### Problem details:
Your answer must hold only the lines below from the line containing "His33 beside the target's Asn40 and Lys44." through the line containing "User: What is", each reproduced exactly.

### Collected data:
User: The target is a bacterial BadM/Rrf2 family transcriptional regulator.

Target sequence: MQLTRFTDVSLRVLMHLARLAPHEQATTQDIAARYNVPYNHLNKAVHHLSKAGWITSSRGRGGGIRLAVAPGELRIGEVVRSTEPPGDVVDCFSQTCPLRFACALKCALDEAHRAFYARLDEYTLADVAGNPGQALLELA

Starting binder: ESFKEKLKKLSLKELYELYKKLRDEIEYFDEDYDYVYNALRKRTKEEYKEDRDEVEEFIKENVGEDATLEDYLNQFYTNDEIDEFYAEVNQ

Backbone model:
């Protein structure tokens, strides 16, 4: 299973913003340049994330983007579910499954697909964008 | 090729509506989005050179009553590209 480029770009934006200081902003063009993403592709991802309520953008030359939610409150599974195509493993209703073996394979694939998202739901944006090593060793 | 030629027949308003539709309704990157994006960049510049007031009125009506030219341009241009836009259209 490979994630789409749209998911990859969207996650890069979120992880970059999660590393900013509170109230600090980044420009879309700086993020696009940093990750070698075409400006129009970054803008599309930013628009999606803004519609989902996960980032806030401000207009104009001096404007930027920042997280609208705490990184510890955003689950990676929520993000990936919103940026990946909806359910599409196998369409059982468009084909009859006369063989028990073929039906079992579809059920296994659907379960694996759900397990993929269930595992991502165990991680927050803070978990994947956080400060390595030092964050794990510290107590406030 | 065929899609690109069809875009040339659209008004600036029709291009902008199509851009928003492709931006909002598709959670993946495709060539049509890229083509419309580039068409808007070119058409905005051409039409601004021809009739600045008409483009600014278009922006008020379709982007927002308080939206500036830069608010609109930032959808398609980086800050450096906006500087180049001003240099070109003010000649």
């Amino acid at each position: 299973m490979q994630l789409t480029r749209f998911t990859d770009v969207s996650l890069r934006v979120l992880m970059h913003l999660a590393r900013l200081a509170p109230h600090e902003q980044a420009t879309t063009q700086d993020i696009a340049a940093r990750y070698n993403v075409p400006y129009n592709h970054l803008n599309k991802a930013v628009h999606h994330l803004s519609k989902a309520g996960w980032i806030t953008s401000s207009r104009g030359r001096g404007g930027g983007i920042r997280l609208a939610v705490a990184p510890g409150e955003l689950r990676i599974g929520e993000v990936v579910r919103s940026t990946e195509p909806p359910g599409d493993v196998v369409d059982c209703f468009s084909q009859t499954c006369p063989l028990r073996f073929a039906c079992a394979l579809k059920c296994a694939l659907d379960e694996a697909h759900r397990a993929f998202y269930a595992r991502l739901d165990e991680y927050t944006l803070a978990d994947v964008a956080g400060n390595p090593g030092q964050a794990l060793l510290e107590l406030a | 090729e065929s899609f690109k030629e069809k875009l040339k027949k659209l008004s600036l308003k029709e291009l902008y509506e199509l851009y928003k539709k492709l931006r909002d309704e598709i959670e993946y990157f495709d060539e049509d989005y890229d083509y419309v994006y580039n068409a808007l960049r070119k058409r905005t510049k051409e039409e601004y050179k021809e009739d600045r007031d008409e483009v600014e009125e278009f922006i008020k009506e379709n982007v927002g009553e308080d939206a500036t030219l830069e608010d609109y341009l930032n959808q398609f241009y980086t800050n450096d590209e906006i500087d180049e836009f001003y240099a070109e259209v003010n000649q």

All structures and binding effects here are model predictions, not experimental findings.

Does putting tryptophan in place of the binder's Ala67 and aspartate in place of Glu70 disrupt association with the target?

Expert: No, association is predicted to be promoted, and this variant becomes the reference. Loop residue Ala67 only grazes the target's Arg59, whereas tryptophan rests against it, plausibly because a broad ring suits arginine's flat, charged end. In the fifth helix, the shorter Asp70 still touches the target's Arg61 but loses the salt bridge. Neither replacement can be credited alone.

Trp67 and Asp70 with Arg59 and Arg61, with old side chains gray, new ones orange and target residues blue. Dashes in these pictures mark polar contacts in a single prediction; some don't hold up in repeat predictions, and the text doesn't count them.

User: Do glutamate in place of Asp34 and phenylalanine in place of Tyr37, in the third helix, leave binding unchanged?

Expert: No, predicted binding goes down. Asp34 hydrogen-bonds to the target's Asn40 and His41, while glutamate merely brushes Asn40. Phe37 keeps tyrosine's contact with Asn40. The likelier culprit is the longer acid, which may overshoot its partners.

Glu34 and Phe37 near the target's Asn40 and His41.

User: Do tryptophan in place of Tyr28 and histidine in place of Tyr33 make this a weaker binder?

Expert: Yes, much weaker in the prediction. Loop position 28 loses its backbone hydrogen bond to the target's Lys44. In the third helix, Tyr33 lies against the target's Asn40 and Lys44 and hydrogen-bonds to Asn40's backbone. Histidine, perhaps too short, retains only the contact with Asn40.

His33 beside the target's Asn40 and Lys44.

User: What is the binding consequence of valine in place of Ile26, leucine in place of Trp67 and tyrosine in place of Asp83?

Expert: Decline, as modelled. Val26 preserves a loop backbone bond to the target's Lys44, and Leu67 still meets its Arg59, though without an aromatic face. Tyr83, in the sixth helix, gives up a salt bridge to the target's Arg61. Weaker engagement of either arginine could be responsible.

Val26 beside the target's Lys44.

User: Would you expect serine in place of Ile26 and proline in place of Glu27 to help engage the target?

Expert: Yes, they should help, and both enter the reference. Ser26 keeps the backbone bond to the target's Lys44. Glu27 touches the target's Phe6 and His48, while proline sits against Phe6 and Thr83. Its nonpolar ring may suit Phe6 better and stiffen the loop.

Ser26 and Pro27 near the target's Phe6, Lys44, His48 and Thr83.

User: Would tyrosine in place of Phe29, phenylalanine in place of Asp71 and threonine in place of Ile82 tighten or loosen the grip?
---
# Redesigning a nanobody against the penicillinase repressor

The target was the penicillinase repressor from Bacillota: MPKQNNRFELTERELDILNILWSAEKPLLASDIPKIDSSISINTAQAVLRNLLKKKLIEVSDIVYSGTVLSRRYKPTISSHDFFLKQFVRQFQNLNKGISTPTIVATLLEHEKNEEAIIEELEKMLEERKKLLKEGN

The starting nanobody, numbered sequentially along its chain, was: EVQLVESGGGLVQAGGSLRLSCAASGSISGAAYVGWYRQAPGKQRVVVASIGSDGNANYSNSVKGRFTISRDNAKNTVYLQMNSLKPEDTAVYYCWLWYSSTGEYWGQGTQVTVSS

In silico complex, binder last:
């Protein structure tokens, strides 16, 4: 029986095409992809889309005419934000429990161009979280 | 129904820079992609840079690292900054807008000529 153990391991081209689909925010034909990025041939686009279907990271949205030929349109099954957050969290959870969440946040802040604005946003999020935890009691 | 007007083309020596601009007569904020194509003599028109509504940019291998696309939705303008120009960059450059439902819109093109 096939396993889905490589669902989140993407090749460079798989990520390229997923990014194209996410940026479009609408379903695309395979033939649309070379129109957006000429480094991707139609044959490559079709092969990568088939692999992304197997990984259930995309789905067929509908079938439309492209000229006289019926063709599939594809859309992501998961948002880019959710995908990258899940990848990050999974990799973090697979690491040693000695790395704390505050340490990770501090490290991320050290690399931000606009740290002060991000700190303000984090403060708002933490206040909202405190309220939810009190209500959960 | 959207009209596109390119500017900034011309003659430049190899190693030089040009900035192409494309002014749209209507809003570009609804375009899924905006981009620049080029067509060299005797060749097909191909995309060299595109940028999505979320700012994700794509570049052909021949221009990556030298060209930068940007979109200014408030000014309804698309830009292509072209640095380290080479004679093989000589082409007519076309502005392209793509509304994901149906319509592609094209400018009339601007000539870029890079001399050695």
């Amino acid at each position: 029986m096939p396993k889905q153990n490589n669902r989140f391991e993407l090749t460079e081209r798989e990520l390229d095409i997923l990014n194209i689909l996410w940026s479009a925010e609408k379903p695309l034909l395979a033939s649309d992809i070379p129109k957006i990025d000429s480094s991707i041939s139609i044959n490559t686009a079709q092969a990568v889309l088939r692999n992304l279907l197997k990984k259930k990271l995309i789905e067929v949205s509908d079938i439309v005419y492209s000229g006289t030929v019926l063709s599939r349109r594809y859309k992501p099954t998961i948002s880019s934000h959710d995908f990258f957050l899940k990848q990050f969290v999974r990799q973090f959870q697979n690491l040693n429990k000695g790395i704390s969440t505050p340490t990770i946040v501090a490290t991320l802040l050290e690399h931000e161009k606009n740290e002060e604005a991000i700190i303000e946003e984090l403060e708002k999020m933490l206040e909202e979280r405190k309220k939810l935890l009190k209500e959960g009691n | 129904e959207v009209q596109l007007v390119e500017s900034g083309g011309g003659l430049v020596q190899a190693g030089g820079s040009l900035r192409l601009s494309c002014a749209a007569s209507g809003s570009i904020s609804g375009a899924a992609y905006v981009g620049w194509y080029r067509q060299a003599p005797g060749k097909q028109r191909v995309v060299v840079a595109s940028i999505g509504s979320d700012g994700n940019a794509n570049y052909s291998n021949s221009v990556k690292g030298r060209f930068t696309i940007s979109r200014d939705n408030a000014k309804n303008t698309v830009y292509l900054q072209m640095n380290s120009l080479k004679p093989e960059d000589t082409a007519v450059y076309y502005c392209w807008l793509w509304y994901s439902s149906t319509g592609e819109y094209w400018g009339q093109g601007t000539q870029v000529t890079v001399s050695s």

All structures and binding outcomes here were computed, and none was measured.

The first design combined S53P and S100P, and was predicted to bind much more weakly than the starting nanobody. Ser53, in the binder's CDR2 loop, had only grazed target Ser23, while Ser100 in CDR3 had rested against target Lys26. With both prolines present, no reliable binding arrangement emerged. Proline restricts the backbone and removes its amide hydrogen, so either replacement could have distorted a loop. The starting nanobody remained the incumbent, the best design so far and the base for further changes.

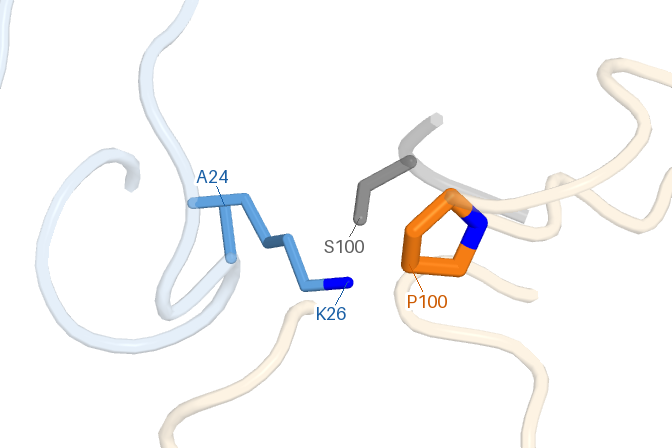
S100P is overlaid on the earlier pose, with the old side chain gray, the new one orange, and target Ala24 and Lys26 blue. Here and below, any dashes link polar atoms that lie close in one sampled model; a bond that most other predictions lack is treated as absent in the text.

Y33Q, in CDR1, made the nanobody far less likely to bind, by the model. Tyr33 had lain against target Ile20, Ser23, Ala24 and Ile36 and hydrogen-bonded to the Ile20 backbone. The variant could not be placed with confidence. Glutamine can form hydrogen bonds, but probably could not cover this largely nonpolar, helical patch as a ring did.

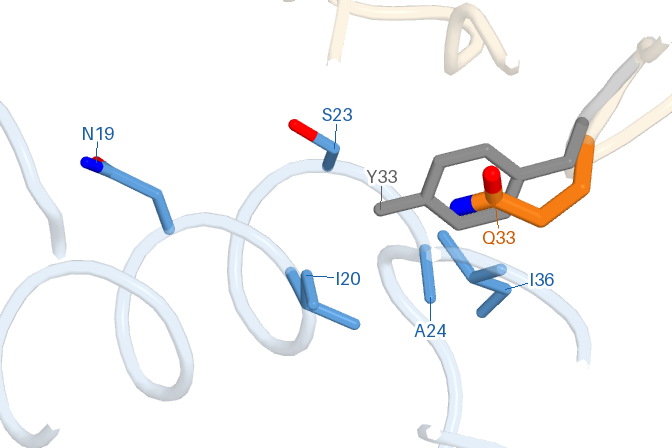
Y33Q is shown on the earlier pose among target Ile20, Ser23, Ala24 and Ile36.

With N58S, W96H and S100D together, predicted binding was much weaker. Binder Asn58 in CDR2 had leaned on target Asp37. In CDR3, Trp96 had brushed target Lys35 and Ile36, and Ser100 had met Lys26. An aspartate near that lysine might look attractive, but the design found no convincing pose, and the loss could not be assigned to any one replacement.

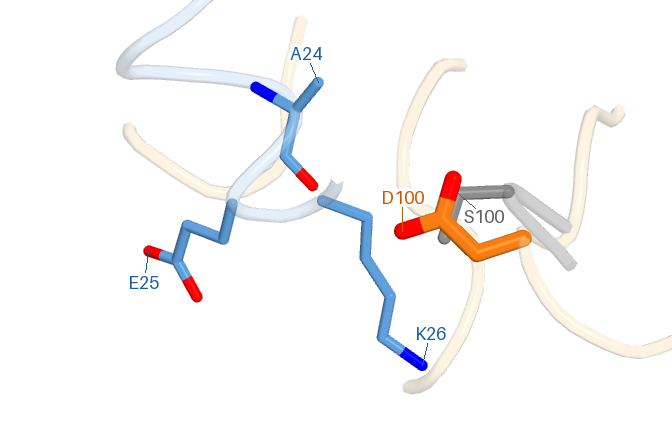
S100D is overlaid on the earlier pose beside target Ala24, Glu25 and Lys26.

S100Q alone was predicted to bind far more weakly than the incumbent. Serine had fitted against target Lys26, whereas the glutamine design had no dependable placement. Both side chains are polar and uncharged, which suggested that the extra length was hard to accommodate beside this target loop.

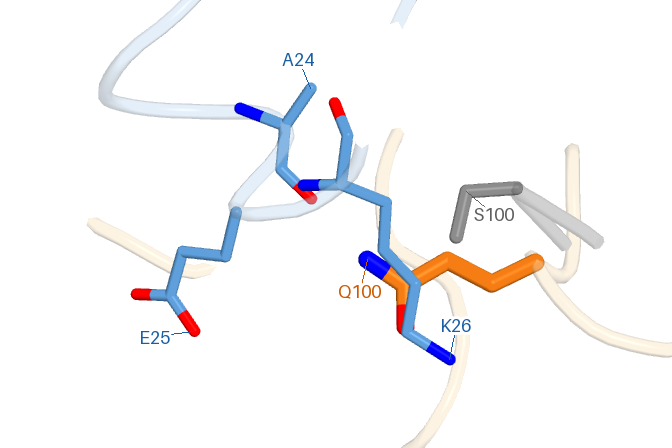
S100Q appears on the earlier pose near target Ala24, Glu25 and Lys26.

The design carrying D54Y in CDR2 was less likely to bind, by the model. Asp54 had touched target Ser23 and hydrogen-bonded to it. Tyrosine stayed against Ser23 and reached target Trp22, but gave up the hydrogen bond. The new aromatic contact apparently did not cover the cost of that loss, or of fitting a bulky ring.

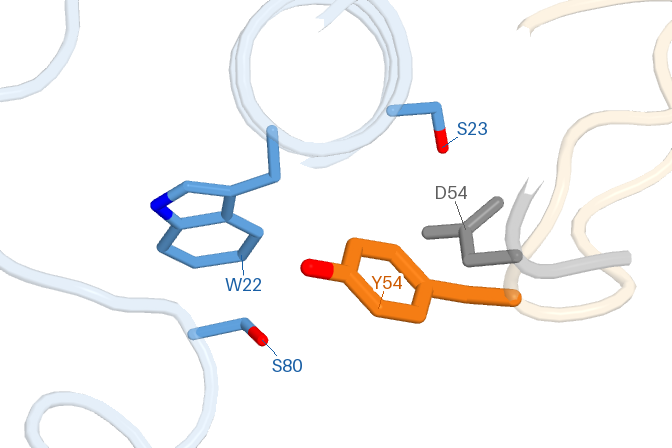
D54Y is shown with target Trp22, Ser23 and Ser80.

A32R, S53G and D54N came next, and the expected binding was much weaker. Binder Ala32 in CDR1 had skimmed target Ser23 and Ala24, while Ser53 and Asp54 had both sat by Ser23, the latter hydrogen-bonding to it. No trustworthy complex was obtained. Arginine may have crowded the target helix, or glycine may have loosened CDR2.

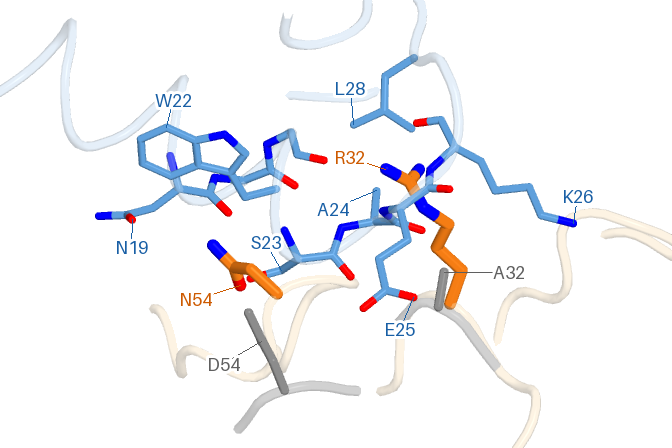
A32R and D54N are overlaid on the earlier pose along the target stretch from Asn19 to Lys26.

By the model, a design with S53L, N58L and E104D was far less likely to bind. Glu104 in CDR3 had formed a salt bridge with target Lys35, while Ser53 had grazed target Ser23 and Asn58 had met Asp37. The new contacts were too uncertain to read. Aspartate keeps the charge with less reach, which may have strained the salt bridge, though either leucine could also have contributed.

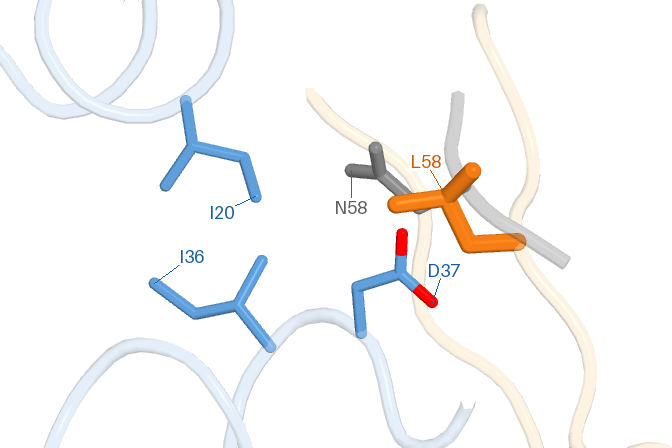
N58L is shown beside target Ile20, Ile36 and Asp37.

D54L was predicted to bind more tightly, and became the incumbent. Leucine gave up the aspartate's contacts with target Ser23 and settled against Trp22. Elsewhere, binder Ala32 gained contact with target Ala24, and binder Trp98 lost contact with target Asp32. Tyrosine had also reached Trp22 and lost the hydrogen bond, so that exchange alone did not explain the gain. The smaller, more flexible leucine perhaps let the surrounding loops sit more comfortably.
--
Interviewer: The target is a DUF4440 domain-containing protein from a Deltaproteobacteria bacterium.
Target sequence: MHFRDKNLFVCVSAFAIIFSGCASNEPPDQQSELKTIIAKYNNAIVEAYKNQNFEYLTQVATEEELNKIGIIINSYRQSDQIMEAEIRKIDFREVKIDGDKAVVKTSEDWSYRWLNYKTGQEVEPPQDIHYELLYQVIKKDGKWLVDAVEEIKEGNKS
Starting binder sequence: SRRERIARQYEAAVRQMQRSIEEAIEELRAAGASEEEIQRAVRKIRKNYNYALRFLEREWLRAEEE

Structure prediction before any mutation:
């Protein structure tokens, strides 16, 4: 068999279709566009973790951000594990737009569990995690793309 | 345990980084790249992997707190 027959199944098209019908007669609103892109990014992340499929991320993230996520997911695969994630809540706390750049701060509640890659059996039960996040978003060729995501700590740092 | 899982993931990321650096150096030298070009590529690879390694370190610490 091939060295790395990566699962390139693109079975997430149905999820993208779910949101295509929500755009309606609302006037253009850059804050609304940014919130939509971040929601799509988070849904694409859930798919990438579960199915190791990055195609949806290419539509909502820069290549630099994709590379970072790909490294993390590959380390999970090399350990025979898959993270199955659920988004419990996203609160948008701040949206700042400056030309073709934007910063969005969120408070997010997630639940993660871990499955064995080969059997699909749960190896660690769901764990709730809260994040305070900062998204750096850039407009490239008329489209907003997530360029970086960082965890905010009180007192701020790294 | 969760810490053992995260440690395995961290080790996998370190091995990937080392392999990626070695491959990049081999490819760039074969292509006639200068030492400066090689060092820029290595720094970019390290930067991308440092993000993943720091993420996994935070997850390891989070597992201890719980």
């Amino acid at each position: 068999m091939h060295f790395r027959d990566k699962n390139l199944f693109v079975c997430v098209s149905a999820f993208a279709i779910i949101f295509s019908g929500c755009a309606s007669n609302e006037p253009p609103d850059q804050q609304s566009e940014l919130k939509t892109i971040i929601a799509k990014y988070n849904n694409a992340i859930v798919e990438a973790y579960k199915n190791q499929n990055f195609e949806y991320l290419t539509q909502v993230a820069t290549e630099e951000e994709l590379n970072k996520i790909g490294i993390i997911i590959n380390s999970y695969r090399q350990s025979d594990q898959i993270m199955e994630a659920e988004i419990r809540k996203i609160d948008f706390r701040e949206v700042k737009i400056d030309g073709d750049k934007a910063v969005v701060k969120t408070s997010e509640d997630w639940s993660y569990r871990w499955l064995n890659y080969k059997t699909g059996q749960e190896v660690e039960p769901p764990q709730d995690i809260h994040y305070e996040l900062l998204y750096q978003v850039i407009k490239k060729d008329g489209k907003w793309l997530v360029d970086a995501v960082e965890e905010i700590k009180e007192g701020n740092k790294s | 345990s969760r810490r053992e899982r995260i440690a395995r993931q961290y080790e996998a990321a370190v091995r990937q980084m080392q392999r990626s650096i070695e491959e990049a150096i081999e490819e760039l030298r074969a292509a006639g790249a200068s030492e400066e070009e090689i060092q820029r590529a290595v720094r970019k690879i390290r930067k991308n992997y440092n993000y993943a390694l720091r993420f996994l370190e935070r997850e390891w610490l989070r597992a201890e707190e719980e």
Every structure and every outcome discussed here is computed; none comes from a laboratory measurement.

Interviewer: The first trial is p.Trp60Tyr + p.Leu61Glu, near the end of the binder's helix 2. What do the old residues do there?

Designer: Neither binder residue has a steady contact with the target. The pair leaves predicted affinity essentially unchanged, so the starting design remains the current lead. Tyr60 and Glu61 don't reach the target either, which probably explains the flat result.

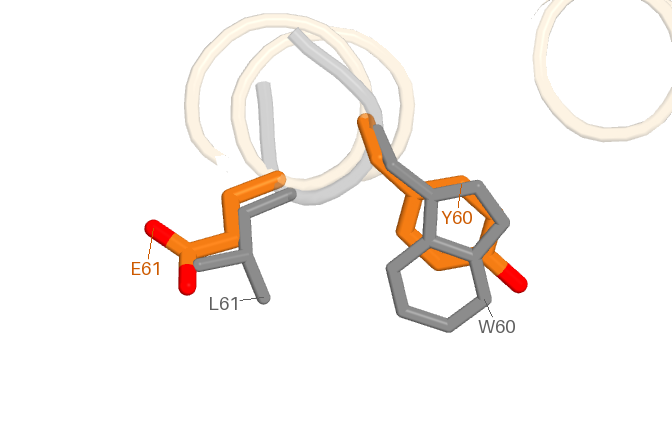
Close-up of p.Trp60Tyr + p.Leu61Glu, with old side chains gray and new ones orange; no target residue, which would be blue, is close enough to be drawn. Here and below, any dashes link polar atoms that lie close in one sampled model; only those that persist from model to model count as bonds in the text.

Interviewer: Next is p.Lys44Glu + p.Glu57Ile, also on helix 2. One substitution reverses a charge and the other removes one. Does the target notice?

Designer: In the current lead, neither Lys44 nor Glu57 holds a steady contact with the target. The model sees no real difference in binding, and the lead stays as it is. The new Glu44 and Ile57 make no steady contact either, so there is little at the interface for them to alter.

### Expected answer:
His33 beside the target's Asn40 and Lys44.

User: What is the binding consequence of valine in place of Ile26, leucine in place of Trp67 and tyrosine in place of Asp83?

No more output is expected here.